A data frame with 5319 observations of 17 variables

  • Year

  • Country

  • Country code

  • World region

  • Purpose of trip

  • Accommodation type

  • Number of trip's participants

  • Nights spent

  • Travel agency (organiser)

  • Sample weight

  • Total expenditure

  • Expenditure for organiser

  • Private expenditure

  • Expenditure on accommodation

  • Expenditure on restaurants & café

  • Expenditure on transport

  • Expenditure on commodities

Details

Answers were modified due to disclosure control. Data presents only part of full database.

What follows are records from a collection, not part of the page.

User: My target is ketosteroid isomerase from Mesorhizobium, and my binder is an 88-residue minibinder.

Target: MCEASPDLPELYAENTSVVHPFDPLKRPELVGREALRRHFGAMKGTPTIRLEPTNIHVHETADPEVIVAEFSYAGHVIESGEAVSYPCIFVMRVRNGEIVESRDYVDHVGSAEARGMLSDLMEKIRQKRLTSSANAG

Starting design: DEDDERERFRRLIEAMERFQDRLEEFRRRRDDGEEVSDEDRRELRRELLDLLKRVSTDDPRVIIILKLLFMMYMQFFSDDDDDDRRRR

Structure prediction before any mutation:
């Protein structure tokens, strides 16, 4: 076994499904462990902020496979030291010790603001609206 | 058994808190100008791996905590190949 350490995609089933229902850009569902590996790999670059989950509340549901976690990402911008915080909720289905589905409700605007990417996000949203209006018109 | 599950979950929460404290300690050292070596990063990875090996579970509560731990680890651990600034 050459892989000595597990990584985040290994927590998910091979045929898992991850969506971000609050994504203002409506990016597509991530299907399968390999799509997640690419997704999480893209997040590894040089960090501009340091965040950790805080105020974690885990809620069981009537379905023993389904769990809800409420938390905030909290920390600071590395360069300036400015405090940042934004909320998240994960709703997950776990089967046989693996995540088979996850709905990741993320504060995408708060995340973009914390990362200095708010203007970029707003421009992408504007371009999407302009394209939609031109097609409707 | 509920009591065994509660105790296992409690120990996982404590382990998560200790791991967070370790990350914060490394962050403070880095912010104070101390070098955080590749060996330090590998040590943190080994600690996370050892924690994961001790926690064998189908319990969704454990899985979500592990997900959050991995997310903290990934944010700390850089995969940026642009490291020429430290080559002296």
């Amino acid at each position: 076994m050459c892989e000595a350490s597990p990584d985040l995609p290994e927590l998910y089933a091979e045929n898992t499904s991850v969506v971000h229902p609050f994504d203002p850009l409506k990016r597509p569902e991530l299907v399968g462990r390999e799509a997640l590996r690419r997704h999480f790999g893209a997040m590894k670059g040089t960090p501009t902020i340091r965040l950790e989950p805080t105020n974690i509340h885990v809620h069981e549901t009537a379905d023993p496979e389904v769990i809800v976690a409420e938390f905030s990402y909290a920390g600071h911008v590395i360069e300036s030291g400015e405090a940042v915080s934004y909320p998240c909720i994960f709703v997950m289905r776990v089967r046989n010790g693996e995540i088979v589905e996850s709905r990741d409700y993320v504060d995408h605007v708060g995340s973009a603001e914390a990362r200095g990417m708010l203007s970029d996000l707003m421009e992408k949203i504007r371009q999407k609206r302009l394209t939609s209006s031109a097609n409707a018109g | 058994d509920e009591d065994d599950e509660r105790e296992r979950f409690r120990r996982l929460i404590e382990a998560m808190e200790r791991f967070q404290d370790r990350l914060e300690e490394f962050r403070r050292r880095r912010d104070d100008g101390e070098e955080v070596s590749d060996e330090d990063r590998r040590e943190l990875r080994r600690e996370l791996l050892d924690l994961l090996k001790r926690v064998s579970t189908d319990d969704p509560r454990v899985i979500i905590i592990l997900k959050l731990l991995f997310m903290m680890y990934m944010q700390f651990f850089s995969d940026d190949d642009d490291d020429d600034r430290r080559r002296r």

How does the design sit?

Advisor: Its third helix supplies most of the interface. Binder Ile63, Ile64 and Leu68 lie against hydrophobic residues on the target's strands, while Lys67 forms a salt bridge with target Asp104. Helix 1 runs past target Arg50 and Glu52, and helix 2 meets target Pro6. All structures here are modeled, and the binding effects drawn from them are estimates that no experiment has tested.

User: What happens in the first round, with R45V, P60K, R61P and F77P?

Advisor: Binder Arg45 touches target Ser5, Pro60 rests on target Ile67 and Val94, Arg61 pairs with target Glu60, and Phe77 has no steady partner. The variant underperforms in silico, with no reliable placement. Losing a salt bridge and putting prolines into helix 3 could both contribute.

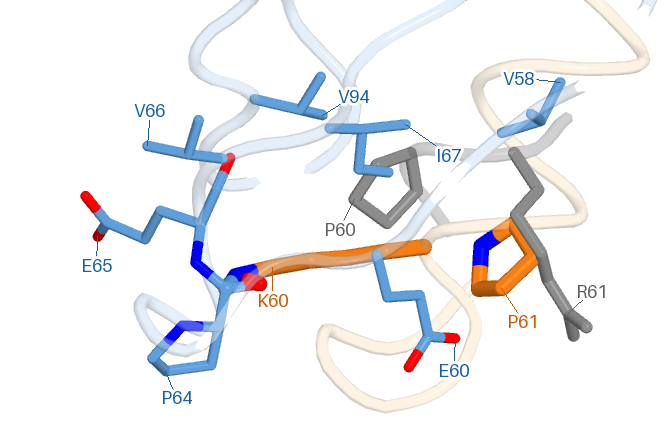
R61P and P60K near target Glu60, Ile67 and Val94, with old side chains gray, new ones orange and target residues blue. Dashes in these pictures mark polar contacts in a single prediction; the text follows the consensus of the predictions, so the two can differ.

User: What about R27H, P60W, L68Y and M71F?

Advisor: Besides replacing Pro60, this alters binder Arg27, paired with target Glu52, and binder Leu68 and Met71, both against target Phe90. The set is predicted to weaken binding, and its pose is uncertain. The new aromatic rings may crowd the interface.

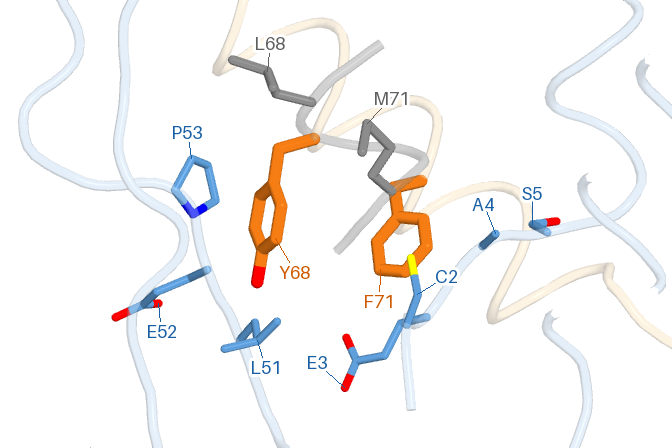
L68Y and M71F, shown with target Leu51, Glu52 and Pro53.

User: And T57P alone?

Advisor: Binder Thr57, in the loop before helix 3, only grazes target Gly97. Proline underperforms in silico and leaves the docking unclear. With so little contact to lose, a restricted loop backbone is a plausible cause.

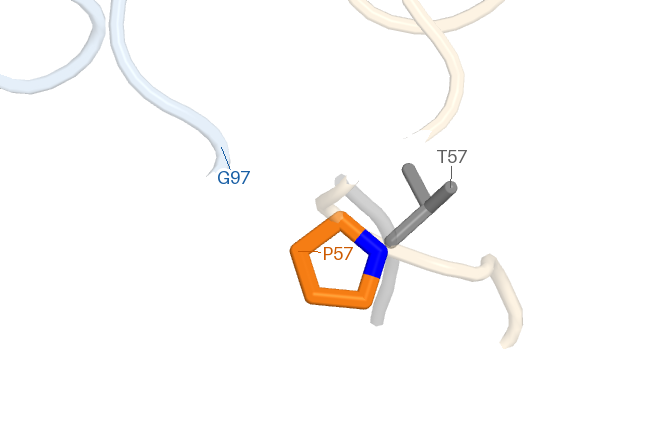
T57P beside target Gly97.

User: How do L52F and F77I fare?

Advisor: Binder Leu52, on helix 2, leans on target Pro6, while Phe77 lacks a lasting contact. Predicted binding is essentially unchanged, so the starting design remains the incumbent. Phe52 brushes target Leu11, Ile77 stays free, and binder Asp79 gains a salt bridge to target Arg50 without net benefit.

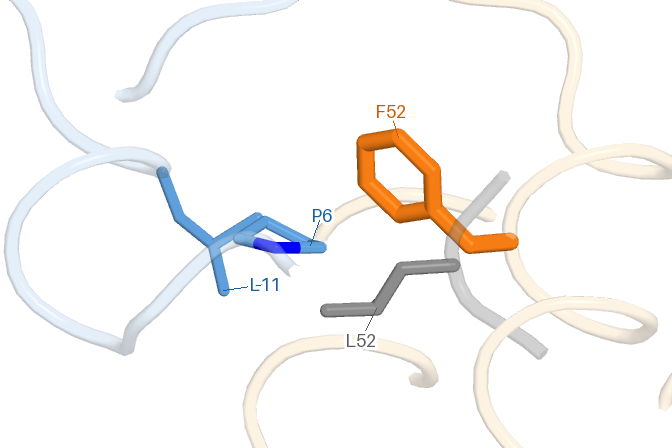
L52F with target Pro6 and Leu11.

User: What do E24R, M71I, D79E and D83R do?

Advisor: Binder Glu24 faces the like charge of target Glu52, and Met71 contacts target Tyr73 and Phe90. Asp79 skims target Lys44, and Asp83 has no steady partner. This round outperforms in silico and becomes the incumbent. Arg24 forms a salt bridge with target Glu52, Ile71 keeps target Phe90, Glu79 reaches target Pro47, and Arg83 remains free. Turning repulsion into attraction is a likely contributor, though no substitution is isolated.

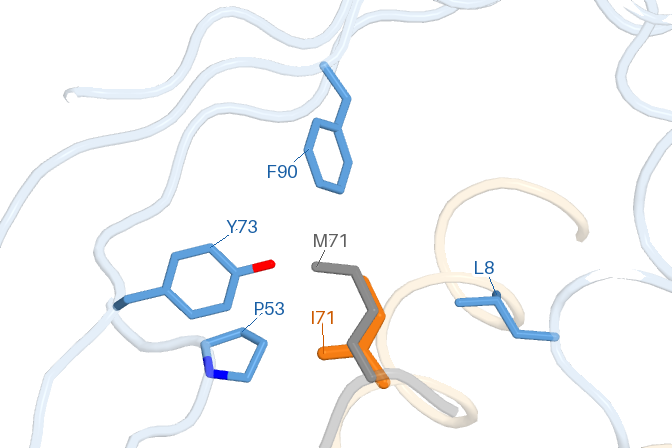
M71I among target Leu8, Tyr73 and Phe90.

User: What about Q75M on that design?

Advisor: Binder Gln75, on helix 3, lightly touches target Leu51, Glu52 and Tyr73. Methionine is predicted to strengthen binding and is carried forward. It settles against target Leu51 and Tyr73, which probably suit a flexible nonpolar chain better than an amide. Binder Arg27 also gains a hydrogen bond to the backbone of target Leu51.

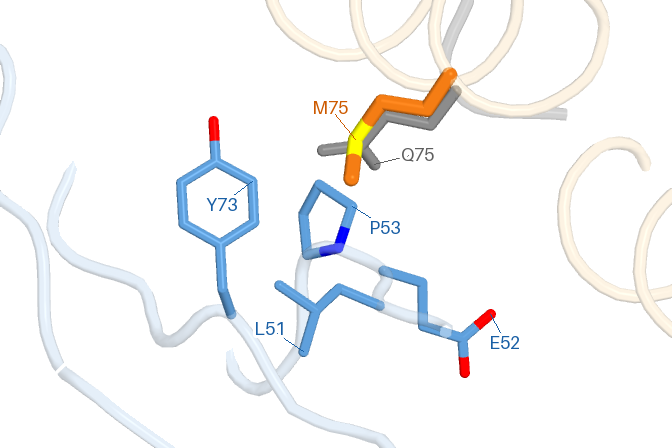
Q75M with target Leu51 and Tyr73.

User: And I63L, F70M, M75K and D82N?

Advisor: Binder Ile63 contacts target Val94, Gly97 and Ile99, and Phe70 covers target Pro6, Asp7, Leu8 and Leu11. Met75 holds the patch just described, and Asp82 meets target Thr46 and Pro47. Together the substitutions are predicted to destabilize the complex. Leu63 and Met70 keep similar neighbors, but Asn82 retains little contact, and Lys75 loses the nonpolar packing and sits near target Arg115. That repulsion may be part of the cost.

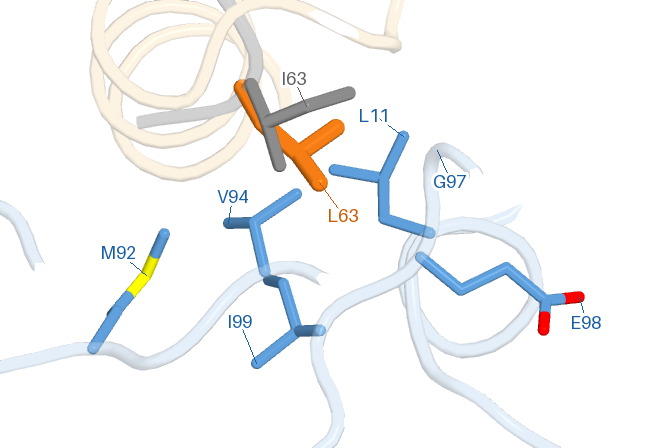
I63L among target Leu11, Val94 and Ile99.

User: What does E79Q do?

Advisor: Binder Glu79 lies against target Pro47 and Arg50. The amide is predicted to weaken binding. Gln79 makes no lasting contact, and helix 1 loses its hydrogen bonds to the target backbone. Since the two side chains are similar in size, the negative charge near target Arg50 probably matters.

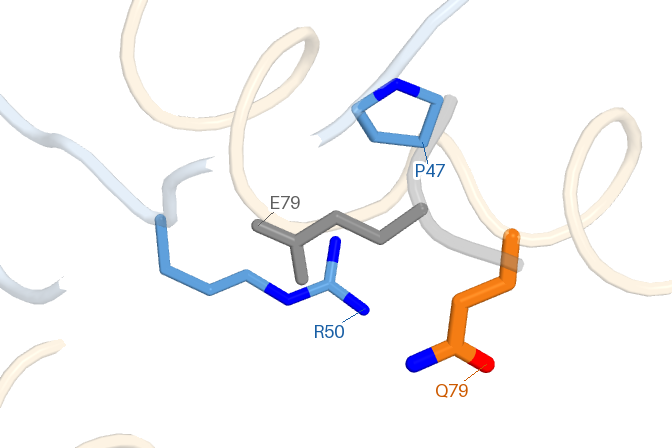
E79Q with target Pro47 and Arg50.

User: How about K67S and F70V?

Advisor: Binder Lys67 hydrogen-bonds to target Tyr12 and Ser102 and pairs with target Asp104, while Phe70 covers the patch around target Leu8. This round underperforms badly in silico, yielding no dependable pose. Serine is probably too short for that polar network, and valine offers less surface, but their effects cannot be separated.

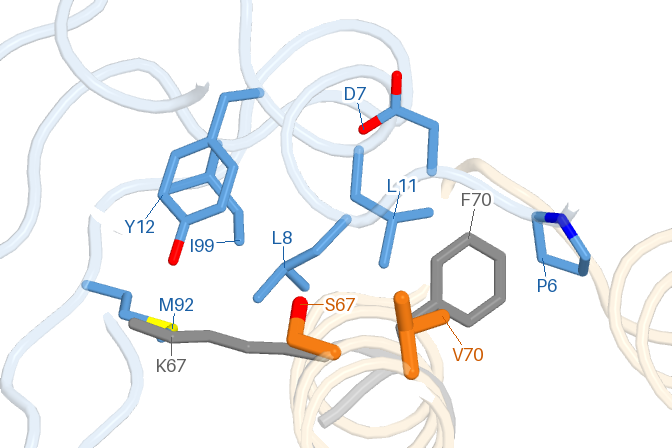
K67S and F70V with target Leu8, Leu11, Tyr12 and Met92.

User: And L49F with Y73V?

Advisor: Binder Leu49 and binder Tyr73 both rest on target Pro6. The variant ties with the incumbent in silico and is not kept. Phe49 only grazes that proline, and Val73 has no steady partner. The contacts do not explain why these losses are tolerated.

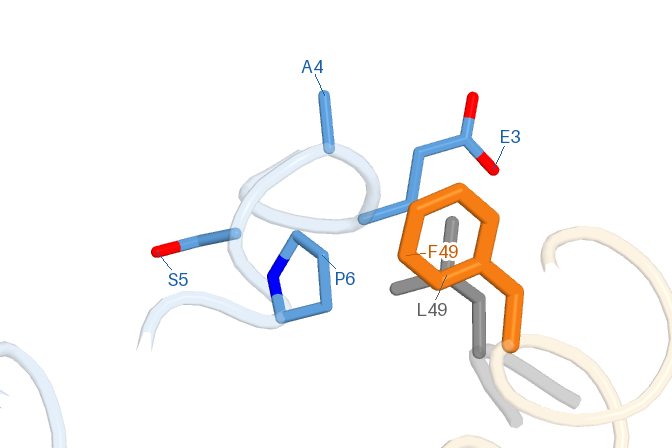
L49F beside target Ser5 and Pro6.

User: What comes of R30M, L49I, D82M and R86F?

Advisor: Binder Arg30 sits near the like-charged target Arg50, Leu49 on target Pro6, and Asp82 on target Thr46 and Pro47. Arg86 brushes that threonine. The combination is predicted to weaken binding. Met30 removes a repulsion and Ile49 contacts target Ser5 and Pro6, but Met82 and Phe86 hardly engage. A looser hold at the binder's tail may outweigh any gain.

Sample survey on quality of life

Description

Data from sample survey on quality of life conducted on Polish-Ukrainian border in 2015 and 2019.

Usage

data(Well_being)

Format

A data frame with 1197 observations of 27 variables

  • Area. Rural and urban

  • Gender. Male and female

  • Year. Year of survey (2015 and 2019)

  • V1. I have good opportunities to use my talents and skills at work

  • V2. I am treated with respect by others at work

  • V3. I have adequate opportunities for vacations or leisure activities

  • V4. The quality of local services where (I) live is good

  • V5. There is very little pollution from cars or other sources where I spend most of my time

  • V6. There are parks and green areas near my residence

  • V7. I have the freedom to plan my life the way I want to

  • V8. I feel safe walking around my neighborhood during the day

  • V9. Overall, to what extent are you currently satisfied with your life

  • V10. Overall, to what extent do you feel that the things you do in life are worthwhile

  • V11. How do you rate your health

  • V12. How do you rate your work

  • V13. How do you rate your sleep

  • V14. How do you rate your leisure time

  • V15. How do you rate your family life

  • V16. How do you rate your community and public affairs life

  • V17. How do you rate your personal plans

  • V18. How do you rate your housing conditions

  • V19. How do you rate your personal income

  • V20. How do you rate your personal prospects

  • V21. Does being part of the local community make you feel good about yourself

  • V22. Do you have a say in what the local community is like

  • V23. Is your neighborhood a good place for you to live

  • Weight. Sample weight for each household

Details

Questions are on Likert scale: 1 - the worst assessment, 5 - the best assessment. Only 23 questions were selected out of over 100 questions. Answers were modified due to disclosure control.